If the voice-over of the dead writer, narrating the story of Billy Wilder’s Sunset Boulevard while floating face down in the pool had scandalized its contemporaries, Ramos ups the antes here with a voice-over narration, generated by the priest’s severed head after its fall into the guillotine basket. This macabre irony reminds of a classical Greek theater, where the tragic and the comic mask blend into each other. The director however does not want to generate discussions about death penalty or the sexuality of celibate priests, which might affect the viewers’ direct interaction with the characters and their environment. He considers himself a portraitist, not a socially-conscious filmmaker, and has found a perfect understanding and cooperation in his actor Melvil Poupaud, whose character is full of unabashed sexual vitality, yet far from being vulgar, which is a fine line to thread. His priest, young, handsome, charming and dynamic, is loved by his parishioners, participates in all kinds of communal activities, even forms a small football team for the kids.

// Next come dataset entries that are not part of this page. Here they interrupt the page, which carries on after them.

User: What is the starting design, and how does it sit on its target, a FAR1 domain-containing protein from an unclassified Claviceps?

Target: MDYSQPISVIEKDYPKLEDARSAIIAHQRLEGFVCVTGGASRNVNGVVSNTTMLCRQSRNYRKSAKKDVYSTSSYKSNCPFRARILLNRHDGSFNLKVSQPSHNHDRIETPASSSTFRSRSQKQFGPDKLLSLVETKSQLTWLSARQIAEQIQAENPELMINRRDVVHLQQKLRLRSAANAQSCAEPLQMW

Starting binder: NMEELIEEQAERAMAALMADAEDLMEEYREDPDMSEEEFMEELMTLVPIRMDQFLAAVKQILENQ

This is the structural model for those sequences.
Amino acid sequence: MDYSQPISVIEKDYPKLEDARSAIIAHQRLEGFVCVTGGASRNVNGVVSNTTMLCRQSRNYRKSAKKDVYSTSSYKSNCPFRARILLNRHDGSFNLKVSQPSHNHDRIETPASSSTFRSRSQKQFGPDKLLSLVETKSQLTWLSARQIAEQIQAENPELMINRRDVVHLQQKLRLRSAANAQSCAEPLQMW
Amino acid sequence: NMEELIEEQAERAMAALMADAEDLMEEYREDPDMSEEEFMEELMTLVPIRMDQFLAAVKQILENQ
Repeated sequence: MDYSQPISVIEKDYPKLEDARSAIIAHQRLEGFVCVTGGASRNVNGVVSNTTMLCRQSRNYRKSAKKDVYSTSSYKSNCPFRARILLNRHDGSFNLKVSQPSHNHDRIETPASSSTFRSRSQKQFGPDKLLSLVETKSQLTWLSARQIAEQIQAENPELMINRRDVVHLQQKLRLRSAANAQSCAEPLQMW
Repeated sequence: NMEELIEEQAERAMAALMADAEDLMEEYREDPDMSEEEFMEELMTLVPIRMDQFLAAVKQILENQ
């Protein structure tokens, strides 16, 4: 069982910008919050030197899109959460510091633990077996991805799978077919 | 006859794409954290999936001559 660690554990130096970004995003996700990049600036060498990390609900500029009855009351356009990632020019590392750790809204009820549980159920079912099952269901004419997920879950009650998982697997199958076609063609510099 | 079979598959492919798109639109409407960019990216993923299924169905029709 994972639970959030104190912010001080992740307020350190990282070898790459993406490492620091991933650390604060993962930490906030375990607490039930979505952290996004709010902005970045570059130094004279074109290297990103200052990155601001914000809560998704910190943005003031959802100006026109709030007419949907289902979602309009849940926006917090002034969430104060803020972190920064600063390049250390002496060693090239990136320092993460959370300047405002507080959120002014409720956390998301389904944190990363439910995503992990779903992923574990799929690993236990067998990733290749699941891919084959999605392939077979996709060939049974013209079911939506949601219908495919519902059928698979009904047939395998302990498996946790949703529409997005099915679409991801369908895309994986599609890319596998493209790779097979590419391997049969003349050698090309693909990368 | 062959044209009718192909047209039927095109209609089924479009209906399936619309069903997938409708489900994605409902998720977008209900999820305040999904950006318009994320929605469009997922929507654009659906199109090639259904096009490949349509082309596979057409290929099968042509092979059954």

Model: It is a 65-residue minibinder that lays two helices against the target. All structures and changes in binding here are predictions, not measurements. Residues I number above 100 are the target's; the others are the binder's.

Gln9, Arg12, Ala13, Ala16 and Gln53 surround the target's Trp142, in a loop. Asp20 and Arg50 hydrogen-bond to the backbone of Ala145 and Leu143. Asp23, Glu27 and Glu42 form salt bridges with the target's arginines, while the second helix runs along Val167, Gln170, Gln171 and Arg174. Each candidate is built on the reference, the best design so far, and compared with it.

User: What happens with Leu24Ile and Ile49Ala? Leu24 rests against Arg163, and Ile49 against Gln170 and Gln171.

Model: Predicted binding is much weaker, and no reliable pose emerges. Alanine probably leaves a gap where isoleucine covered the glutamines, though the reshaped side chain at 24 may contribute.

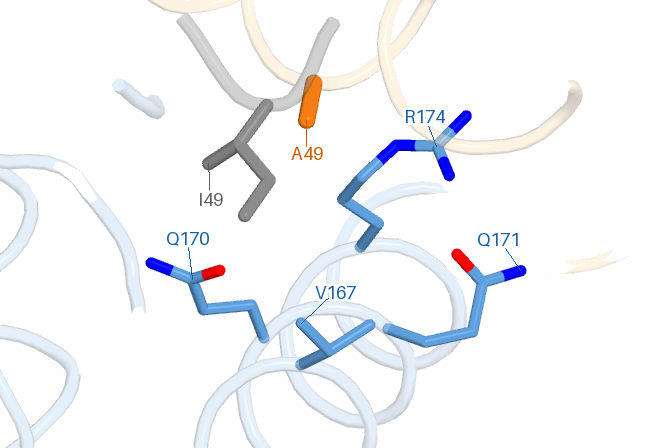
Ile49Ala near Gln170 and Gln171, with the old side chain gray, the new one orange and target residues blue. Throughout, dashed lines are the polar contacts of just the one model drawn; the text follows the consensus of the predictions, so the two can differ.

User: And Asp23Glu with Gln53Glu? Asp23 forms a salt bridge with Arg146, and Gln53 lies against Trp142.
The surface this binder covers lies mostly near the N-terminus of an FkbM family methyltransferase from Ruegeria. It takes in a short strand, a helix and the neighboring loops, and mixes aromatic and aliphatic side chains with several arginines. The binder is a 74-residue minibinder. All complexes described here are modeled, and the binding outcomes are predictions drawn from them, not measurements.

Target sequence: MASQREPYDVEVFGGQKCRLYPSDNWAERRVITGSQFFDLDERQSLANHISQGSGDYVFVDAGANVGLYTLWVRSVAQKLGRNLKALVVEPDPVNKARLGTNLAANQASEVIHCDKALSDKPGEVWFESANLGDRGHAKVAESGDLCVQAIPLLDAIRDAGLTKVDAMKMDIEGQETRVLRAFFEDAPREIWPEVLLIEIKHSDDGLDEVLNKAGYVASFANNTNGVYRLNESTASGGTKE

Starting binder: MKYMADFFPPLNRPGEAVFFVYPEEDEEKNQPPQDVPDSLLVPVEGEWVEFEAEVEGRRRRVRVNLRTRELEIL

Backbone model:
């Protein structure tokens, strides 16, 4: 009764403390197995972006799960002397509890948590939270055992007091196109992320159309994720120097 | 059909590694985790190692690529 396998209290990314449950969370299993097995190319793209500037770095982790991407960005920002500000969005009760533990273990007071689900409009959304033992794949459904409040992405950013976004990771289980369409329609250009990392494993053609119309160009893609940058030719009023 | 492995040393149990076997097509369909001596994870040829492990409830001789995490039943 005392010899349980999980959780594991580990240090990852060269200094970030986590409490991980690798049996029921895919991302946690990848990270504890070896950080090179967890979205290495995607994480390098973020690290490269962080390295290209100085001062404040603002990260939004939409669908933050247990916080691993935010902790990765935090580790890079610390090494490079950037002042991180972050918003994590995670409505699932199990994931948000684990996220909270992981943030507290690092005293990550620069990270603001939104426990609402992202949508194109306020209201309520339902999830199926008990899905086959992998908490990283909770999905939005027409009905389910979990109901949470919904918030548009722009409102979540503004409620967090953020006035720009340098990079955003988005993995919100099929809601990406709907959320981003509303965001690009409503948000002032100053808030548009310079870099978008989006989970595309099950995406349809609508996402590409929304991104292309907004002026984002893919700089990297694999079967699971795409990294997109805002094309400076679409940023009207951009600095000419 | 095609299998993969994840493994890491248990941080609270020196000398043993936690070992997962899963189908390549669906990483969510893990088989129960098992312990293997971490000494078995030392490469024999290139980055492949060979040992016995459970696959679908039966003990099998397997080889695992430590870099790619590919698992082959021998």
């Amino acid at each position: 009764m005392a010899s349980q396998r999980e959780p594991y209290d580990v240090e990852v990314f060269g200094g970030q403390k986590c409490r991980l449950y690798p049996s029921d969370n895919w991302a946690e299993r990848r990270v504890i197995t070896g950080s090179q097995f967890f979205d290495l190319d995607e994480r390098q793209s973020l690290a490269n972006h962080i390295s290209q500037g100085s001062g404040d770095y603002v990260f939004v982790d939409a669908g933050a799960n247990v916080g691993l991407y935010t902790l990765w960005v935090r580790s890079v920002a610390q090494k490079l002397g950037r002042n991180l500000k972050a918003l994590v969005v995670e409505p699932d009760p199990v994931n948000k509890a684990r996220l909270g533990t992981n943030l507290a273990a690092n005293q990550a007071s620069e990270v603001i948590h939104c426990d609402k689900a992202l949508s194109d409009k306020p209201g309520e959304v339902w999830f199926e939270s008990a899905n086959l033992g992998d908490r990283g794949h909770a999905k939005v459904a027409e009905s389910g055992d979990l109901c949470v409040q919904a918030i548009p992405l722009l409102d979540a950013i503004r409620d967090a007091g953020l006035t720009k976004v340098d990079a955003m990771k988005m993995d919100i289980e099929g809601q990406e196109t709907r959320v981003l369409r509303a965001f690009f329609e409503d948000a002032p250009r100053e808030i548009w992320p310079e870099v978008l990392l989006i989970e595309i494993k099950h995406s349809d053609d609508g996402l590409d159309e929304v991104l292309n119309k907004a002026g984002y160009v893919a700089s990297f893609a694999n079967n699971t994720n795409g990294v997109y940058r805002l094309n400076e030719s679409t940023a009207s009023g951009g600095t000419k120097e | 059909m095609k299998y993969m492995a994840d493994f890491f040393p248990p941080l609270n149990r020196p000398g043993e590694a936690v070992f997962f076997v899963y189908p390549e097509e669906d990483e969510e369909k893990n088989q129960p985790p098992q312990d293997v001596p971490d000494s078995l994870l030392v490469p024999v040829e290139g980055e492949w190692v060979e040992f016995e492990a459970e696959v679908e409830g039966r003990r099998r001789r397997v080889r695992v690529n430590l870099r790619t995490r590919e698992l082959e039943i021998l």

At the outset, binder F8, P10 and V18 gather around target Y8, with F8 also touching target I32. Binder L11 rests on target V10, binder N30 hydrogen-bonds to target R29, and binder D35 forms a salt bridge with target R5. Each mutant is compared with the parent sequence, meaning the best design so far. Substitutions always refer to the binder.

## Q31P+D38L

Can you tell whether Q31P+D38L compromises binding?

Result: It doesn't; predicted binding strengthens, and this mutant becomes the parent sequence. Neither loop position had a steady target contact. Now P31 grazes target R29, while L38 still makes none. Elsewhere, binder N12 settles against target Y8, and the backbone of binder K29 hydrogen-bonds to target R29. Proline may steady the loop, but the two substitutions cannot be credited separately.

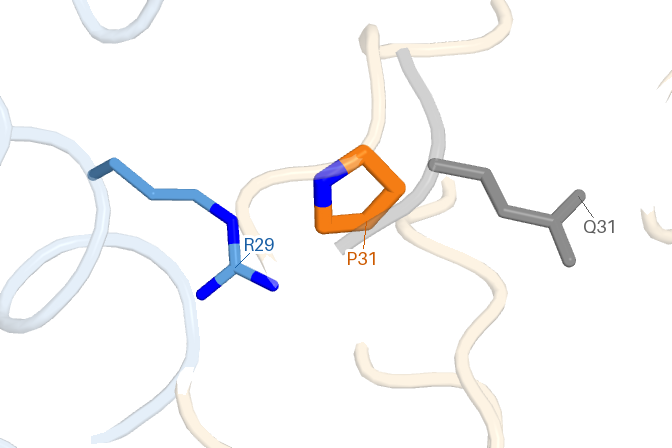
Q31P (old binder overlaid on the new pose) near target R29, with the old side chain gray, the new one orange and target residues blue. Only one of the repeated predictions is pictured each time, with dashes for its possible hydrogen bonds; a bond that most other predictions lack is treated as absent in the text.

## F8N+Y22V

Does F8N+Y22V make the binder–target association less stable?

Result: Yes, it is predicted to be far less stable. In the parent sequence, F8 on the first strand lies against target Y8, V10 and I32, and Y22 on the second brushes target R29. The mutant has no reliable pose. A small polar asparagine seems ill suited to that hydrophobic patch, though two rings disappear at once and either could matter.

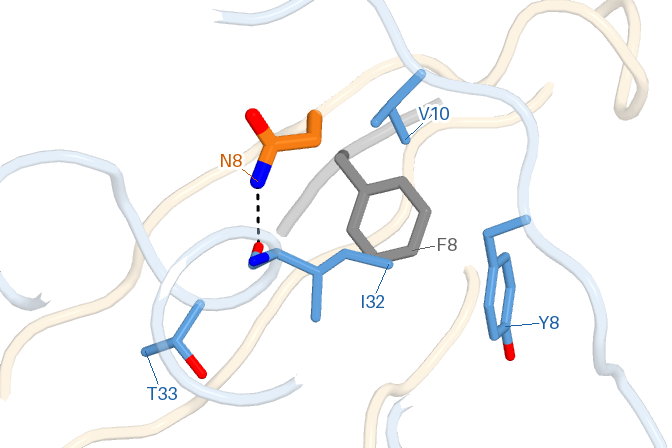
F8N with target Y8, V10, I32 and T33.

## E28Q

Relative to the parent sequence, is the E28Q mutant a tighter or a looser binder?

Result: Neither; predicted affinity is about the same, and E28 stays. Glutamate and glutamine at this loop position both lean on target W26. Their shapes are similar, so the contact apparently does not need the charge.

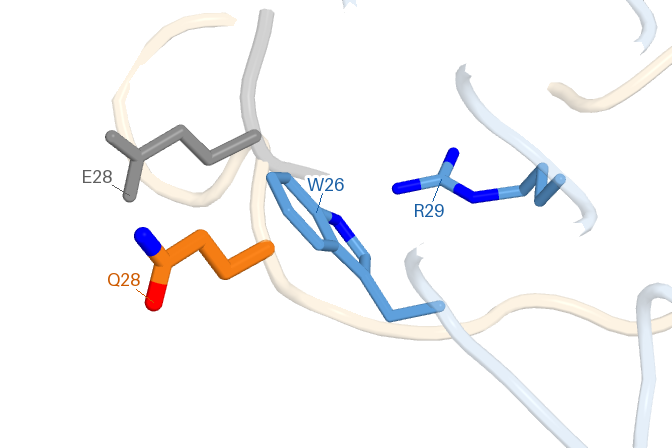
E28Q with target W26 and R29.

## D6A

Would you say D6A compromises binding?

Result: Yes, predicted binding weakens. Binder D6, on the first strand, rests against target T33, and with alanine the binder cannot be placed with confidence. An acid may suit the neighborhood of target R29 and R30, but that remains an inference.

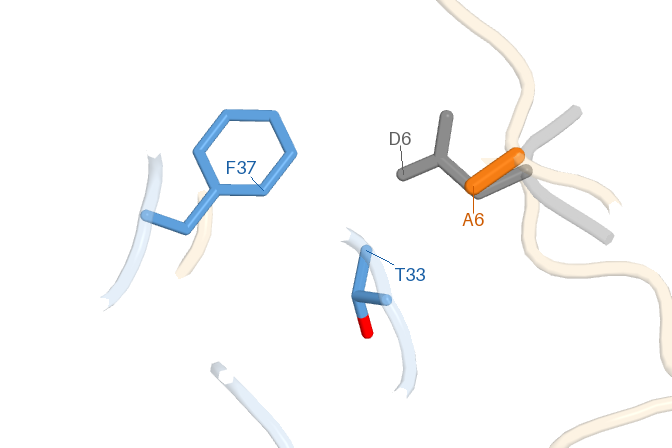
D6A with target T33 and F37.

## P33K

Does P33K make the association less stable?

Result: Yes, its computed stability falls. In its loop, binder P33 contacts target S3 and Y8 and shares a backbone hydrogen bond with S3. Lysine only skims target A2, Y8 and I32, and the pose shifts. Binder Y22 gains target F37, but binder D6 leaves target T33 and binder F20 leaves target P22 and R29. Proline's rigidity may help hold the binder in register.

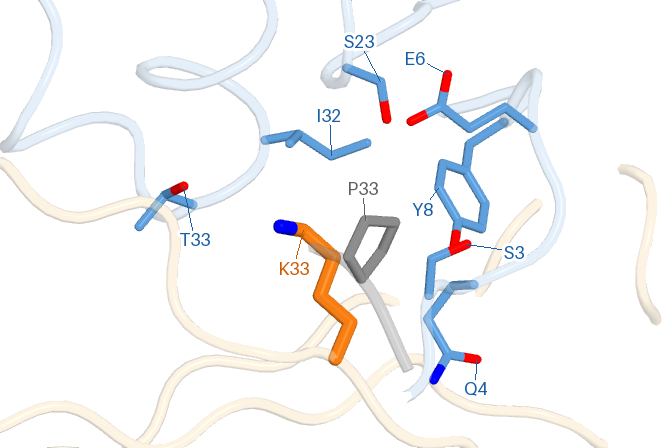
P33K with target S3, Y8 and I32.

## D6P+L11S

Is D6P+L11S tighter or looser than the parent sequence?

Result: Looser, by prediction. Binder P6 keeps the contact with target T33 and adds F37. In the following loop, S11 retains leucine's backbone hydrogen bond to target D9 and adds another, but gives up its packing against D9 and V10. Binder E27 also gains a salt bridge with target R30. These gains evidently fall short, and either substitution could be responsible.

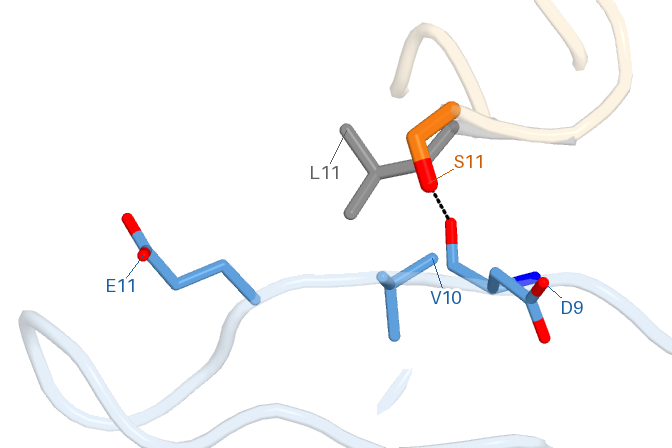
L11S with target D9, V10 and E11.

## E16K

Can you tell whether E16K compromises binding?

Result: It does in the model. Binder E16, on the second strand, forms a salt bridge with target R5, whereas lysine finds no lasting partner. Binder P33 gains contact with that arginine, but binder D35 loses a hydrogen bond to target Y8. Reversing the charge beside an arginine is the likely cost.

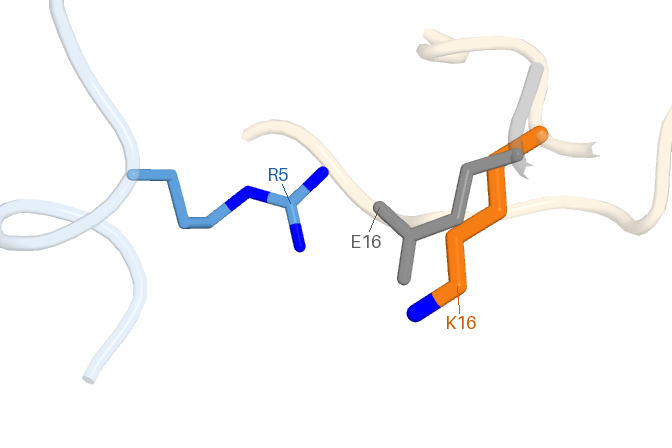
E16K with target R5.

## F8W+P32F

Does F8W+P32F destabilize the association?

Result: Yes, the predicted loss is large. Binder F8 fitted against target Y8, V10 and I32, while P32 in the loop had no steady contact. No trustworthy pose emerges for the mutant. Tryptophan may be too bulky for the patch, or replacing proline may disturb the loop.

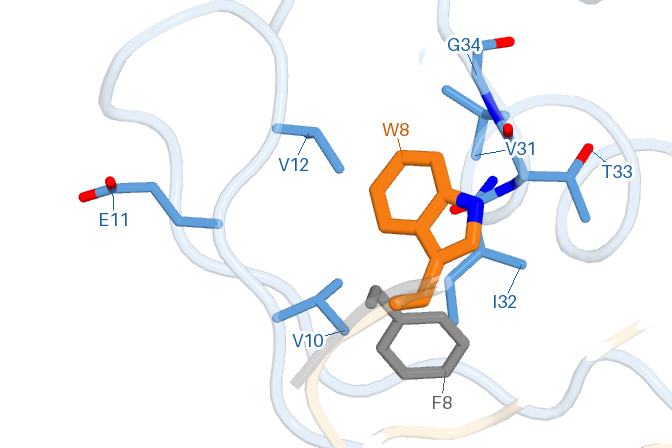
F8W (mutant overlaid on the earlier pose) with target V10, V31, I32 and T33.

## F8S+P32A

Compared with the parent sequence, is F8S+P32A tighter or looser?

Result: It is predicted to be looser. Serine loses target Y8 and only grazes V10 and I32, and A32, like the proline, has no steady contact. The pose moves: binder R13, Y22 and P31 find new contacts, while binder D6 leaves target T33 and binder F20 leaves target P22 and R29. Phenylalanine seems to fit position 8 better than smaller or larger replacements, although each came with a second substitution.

Poupaurd wanted the sound recording of the narrator’s voice-over to be done “in situ,” directly on the set in order to capture the right emotion. The rest of his small crew, consisting of Dominique Blanc, Jacques Bonnaffé, Jean-François Stévenin and Diane Rouxel are also very good in animating this film of opposites: eroticism and mysticism, drama and comedy, life and death. The film is shot in Ain, in the Rhône-Alpes region, that is, mostly in Champagne-en-Valromey and Belmont-Luthézieu.

The encyclopedic director Philippe Ramos – who is also a painter, editor, cameraman, set designer, and draws his own story-boards – got the main prize, Grand Prix des Amériques, at the Festival du Film des Mondes. As a gesture of gratitude, he sent from Paris a five minute long collection of images, which he put together in just a few hours. An original and poetic form of saying thanks, full of poetry and modesty. Bravò!